Cinquante-sept pilotes militaires ont volé sur les deux types d’ERJ, qui ne nécessitaient pas de qualification différente.

Au sein du 15e wing, les quatre Embraer ont été remplacés par deux avions d’affaires haut de gamme Falcon 7X – qualifiés de "Long Range Jet" (LRJ) par les militaires en raison de leur rayon d’action transatlantique – que la Défense a pris en location en "dry lease", c’est-à-dire les avions seuls, sans équipage, qui restent militaires. Ce contrat, d’un montant de 124 millions d’euros sur douze ans, a été conclu fin 2019 avec Luxaviation.

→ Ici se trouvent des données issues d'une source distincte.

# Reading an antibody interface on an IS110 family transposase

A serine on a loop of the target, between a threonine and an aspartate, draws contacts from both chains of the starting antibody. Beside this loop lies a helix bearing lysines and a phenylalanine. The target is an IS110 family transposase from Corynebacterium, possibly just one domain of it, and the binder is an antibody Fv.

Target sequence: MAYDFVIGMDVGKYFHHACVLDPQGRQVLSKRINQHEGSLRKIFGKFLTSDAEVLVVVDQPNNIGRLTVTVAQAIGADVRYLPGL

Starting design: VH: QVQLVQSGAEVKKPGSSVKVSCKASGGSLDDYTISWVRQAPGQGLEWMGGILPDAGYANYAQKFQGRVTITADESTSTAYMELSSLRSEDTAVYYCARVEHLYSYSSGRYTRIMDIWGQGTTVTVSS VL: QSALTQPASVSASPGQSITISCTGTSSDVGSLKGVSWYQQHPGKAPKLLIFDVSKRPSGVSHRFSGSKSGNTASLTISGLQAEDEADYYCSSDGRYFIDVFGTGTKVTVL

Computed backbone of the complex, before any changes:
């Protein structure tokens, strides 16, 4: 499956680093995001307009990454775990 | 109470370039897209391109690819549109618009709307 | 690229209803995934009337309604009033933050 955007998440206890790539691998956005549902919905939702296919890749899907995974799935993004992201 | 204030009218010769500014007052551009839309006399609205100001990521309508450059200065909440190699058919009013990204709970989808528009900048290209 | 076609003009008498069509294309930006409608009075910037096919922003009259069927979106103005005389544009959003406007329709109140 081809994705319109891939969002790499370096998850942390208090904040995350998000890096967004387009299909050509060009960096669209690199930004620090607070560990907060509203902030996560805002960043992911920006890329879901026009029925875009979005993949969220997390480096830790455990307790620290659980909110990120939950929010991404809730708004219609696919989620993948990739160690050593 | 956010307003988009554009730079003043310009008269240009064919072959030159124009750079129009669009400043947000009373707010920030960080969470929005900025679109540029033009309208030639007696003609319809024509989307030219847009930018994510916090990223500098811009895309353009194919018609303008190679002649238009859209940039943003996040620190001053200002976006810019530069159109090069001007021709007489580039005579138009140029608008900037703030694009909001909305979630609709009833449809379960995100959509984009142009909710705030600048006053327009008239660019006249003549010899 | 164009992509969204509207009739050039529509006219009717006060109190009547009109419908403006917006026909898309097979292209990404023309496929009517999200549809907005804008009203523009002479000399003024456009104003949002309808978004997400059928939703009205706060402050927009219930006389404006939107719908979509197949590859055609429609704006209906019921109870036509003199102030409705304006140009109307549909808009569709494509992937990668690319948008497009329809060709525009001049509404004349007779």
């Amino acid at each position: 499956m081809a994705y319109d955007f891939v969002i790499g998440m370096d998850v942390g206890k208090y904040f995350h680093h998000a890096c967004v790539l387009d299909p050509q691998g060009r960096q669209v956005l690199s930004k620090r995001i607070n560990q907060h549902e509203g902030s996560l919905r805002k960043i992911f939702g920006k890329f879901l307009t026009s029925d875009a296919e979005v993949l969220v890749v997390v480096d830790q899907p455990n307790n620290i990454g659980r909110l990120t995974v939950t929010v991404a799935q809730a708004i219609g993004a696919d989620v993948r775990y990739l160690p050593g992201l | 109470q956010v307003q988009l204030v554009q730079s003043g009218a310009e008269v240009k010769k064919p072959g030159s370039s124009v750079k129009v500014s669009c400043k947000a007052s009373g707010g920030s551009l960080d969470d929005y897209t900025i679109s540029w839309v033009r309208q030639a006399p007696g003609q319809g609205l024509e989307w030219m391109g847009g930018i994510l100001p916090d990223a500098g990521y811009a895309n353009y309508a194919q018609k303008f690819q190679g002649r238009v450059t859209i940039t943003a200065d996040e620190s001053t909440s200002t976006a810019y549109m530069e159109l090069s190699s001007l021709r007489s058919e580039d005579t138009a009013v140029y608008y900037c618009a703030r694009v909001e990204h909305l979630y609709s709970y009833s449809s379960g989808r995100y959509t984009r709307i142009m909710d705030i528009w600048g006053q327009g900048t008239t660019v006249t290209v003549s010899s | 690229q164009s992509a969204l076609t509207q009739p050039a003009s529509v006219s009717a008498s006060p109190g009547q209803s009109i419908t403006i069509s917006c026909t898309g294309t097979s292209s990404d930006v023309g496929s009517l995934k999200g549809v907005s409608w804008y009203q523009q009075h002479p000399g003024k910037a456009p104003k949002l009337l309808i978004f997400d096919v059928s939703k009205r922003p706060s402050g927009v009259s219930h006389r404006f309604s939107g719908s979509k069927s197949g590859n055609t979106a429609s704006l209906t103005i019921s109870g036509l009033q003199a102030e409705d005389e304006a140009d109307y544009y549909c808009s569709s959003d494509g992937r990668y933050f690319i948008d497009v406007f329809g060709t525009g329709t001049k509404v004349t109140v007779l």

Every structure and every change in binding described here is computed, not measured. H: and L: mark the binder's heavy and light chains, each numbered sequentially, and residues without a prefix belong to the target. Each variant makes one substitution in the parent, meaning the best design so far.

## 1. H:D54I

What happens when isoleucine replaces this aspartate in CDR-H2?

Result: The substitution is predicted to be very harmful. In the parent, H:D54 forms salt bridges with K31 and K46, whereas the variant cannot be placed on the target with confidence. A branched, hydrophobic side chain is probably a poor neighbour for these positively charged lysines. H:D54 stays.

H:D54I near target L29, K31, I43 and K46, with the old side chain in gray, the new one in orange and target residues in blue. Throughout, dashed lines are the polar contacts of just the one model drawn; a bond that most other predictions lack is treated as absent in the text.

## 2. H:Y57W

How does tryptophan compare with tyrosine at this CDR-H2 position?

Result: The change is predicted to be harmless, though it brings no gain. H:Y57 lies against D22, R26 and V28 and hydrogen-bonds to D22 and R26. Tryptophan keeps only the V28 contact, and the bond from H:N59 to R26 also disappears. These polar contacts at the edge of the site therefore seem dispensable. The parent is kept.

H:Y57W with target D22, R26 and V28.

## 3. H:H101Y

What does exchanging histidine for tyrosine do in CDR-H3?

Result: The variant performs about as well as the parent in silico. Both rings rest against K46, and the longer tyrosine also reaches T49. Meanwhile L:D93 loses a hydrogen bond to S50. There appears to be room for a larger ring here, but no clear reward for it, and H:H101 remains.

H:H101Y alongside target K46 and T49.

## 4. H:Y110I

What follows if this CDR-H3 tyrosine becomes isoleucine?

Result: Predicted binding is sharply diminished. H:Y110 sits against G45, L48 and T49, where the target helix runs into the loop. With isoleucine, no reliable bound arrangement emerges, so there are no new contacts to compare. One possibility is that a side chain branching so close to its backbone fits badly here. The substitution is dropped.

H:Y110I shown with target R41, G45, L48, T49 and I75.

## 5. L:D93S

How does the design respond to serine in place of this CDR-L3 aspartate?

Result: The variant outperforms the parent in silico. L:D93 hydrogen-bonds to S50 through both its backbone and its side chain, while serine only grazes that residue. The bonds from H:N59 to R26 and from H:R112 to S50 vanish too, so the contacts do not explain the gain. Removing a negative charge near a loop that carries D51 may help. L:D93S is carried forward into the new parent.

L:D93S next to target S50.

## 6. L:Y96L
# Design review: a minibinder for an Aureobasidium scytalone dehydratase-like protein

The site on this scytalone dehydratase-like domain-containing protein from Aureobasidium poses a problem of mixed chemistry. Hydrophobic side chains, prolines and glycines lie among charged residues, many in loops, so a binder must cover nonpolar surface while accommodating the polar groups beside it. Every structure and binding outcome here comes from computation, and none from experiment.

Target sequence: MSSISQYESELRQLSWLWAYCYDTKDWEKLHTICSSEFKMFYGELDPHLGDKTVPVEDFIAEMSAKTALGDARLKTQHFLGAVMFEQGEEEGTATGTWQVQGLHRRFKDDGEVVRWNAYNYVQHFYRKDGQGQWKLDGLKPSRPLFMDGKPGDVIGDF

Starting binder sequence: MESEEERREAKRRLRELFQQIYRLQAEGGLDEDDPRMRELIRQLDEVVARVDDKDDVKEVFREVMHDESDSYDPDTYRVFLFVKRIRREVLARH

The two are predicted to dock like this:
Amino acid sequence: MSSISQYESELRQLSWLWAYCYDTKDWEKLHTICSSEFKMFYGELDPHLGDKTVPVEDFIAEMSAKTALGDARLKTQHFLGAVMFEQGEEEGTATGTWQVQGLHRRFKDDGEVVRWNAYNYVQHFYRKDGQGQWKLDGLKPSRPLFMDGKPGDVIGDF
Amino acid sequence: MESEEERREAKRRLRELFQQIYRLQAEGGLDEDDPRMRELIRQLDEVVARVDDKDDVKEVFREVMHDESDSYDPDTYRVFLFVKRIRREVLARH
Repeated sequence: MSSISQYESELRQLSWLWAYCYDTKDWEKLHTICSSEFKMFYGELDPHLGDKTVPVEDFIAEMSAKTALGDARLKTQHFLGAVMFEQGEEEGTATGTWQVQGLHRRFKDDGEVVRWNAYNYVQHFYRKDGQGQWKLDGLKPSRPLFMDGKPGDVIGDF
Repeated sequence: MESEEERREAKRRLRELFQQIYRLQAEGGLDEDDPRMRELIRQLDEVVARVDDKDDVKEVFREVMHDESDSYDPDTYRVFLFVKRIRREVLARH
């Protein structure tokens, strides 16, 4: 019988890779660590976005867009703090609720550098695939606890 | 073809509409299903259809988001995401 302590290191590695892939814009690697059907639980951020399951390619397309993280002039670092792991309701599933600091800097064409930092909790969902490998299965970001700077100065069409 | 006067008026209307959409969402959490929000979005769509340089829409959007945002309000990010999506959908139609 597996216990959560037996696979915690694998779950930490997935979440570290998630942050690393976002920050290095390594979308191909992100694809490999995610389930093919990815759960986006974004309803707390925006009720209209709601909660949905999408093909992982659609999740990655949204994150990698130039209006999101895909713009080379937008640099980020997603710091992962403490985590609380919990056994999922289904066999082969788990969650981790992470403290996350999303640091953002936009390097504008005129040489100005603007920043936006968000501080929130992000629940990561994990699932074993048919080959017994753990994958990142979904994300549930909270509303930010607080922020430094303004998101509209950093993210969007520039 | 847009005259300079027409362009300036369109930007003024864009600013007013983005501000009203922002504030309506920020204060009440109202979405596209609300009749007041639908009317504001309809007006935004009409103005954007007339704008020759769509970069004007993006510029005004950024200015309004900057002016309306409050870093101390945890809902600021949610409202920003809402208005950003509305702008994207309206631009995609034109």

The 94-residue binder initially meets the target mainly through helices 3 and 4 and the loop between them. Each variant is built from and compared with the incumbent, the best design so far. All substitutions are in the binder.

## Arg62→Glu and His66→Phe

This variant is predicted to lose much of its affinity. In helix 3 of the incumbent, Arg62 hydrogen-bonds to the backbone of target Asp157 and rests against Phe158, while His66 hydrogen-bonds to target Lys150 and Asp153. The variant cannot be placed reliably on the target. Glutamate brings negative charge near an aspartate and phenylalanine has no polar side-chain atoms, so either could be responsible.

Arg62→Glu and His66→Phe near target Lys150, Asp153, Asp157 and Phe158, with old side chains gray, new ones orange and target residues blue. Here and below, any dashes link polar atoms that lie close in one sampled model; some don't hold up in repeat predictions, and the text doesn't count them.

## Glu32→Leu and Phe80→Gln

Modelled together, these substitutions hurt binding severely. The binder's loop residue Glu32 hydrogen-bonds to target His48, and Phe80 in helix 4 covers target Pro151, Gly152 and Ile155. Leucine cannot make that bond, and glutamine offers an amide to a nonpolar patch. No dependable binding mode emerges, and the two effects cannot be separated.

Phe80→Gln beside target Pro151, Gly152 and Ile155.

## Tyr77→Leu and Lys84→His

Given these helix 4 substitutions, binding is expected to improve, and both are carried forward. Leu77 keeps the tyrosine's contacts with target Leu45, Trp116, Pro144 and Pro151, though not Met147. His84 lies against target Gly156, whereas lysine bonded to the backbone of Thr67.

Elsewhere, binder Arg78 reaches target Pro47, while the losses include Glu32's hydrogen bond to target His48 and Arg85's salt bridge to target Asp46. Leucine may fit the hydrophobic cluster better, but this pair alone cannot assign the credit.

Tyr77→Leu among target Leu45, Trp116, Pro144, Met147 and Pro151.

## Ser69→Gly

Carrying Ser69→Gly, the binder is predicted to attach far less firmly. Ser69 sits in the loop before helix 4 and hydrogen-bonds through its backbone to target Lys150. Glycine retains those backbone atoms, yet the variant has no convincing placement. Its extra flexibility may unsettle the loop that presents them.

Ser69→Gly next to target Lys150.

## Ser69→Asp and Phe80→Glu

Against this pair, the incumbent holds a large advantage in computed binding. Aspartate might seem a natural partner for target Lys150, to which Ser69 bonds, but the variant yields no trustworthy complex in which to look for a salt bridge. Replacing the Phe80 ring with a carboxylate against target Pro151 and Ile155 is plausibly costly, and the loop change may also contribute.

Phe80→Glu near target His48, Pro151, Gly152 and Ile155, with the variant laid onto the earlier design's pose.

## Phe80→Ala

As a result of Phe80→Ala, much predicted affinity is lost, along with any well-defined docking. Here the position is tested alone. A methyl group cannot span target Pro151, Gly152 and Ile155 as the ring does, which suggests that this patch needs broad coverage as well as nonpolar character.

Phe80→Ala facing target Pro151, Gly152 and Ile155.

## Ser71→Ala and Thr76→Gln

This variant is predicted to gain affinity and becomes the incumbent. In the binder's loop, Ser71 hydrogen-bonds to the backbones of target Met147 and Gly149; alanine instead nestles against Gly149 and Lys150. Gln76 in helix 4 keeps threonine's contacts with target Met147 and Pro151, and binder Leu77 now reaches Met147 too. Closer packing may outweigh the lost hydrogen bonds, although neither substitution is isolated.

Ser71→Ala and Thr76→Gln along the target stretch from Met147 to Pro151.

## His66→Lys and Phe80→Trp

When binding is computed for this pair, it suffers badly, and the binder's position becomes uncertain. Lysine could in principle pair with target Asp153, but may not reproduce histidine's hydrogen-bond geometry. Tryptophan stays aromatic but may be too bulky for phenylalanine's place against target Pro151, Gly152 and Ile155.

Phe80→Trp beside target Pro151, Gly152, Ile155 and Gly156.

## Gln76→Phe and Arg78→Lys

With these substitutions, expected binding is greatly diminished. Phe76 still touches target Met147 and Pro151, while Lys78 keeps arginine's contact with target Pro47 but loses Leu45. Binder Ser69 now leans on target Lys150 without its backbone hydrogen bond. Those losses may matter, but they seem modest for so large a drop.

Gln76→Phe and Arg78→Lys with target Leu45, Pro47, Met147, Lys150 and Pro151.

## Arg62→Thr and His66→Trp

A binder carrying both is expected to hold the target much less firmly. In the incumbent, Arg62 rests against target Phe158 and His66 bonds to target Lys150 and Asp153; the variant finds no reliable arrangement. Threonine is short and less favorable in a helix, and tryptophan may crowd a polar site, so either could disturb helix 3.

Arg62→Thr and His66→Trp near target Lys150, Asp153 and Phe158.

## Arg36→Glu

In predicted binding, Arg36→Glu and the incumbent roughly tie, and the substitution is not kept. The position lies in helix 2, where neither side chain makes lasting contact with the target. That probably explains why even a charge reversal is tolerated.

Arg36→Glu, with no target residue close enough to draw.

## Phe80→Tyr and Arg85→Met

Un de ces Falcon a servi la semaine dernière à rapatrier en République démocratique du Congo (RDC) deux ressortissants congolais déboutés de leur demande d’asile en Belgique. C’était le premier vol du genre depuis le début de l’épidémie de coronavirus en mars, selon le secrétaire d'Etat à l’Asile et à la Migration, Sammy Mahdi (CD&V).

Quant à l’Airbus A321-231, d’une capacité de 152 passagers loué depuis mai 2014 à la compagnie portugaise HiFly, il effectuera jeudi son dernier vol au départ de Melsbroek avant d’être restitué avant la fin de l’année à son propriétaire, selon des sources militaires.